▶ What is needed
Images do not belong in the copy. Retype all the entries below exactly.

---------- Study material ----------

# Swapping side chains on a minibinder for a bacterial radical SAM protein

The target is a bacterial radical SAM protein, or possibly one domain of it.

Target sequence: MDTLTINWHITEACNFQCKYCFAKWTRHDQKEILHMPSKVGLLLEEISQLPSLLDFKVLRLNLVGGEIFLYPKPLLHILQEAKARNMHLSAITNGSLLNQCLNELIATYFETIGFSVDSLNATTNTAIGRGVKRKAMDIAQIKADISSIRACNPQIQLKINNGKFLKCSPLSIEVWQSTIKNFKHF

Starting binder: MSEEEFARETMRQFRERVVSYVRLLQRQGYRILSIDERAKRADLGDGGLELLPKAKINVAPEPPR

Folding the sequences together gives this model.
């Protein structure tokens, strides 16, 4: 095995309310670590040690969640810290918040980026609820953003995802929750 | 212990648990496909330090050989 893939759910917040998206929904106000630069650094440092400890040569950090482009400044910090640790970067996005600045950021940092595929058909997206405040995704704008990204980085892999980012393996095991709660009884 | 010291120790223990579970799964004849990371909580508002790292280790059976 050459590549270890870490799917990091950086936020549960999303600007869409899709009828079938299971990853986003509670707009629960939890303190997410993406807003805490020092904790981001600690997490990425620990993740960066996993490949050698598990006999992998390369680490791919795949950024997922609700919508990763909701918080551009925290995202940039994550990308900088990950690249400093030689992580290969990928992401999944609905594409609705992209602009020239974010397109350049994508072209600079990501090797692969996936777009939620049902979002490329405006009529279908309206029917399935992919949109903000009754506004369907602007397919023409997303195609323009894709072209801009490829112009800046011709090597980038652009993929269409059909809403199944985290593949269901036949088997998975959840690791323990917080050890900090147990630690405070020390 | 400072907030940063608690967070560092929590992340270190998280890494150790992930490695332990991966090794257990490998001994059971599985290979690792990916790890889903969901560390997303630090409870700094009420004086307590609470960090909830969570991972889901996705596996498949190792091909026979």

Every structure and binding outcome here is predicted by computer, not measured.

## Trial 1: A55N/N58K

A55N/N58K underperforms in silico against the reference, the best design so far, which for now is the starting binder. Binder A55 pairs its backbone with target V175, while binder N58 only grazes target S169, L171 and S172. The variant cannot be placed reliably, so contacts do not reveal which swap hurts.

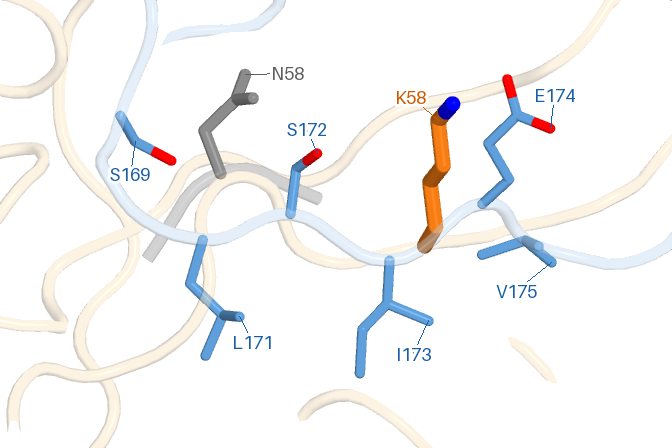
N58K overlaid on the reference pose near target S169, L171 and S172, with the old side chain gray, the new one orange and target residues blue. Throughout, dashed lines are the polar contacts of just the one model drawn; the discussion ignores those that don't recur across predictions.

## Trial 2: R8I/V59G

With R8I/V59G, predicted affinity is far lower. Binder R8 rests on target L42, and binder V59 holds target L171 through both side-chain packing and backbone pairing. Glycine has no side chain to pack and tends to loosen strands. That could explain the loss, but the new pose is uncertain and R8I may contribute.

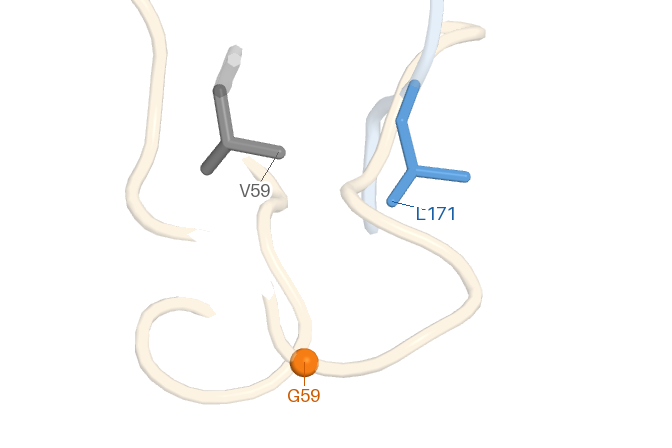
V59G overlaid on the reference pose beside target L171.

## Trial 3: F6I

----------

▶ Task output
# Swapping side chains on a minibinder for a bacterial radical SAM protein

The target is a bacterial radical SAM protein, or possibly one domain of it.

Target sequence: MDTLTINWHITEACNFQCKYCFAKWTRHDQKEILHMPSKVGLLLEEISQLPSLLDFKVLRLNLVGGEIFLYPKPLLHILQEAKARNMHLSAITNGSLLNQCLNELIATYFETIGFSVDSLNATTNTAIGRGVKRKAMDIAQIKADISSIRACNPQIQLKINNGKFLKCSPLSIEVWQSTIKNFKHF

Starting binder: MSEEEFARETMRQFRERVVSYVRLLQRQGYRILSIDERAKRADLGDGGLELLPKAKINVAPEPPR

Folding the sequences together gives this model.
């Protein structure tokens, strides 16, 4: 095995309310670590040690969640810290918040980026609820953003995802929750 | 212990648990496909330090050989 893939759910917040998206929904106000630069650094440092400890040569950090482009400044910090640790970067996005600045950021940092595929058909997206405040995704704008990204980085892999980012393996095991709660009884 | 010291120790223990579970799964004849990371909580508002790292280790059976 050459590549270890870490799917990091950086936020549960999303600007869409899709009828079938299971990853986003509670707009629960939890303190997410993406807003805490020092904790981001600690997490990425620990993740960066996993490949050698598990006999992998390369680490791919795949950024997922609700919508990763909701918080551009925290995202940039994550990308900088990950690249400093030689992580290969990928992401999944609905594409609705992209602009020239974010397109350049994508072209600079990501090797692969996936777009939620049902979002490329405006009529279908309206029917399935992919949109903000009754506004369907602007397919023409997303195609323009894709072209801009490829112009800046011709090597980038652009993929269409059909809403199944985290593949269901036949088997998975959840690791323990917080050890900090147990630690405070020390 | 400072907030940063608690967070560092929590992340270190998280890494150790992930490695332990991966090794257990490998001994059971599985290979690792990916790890889903969901560390997303630090409870700094009420004086307590609470960090909830969570991972889901996705596996498949190792091909026979």

Every structure and binding outcome here is predicted by computer, not measured.

## Trial 1: A55N/N58K

A55N/N58K underperforms in silico against the reference, the best design so far, which for now is the starting binder. Binder A55 pairs its backbone with target V175, while binder N58 only grazes target S169, L171 and S172. The variant cannot be placed reliably, so contacts do not reveal which swap hurts.

N58K overlaid on the reference pose near target S169, L171 and S172, with the old side chain gray, the new one orange and target residues blue. Throughout, dashed lines are the polar contacts of just the one model drawn; the discussion ignores those that don't recur across predictions.

## Trial 2: R8I/V59G

With R8I/V59G, predicted affinity is far lower. Binder R8 rests on target L42, and binder V59 holds target L171 through both side-chain packing and backbone pairing. Glycine has no side chain to pack and tends to loosen strands. That could explain the loss, but the new pose is uncertain and R8I may contribute.

V59G overlaid on the reference pose beside target L171.

## Trial 3: F6I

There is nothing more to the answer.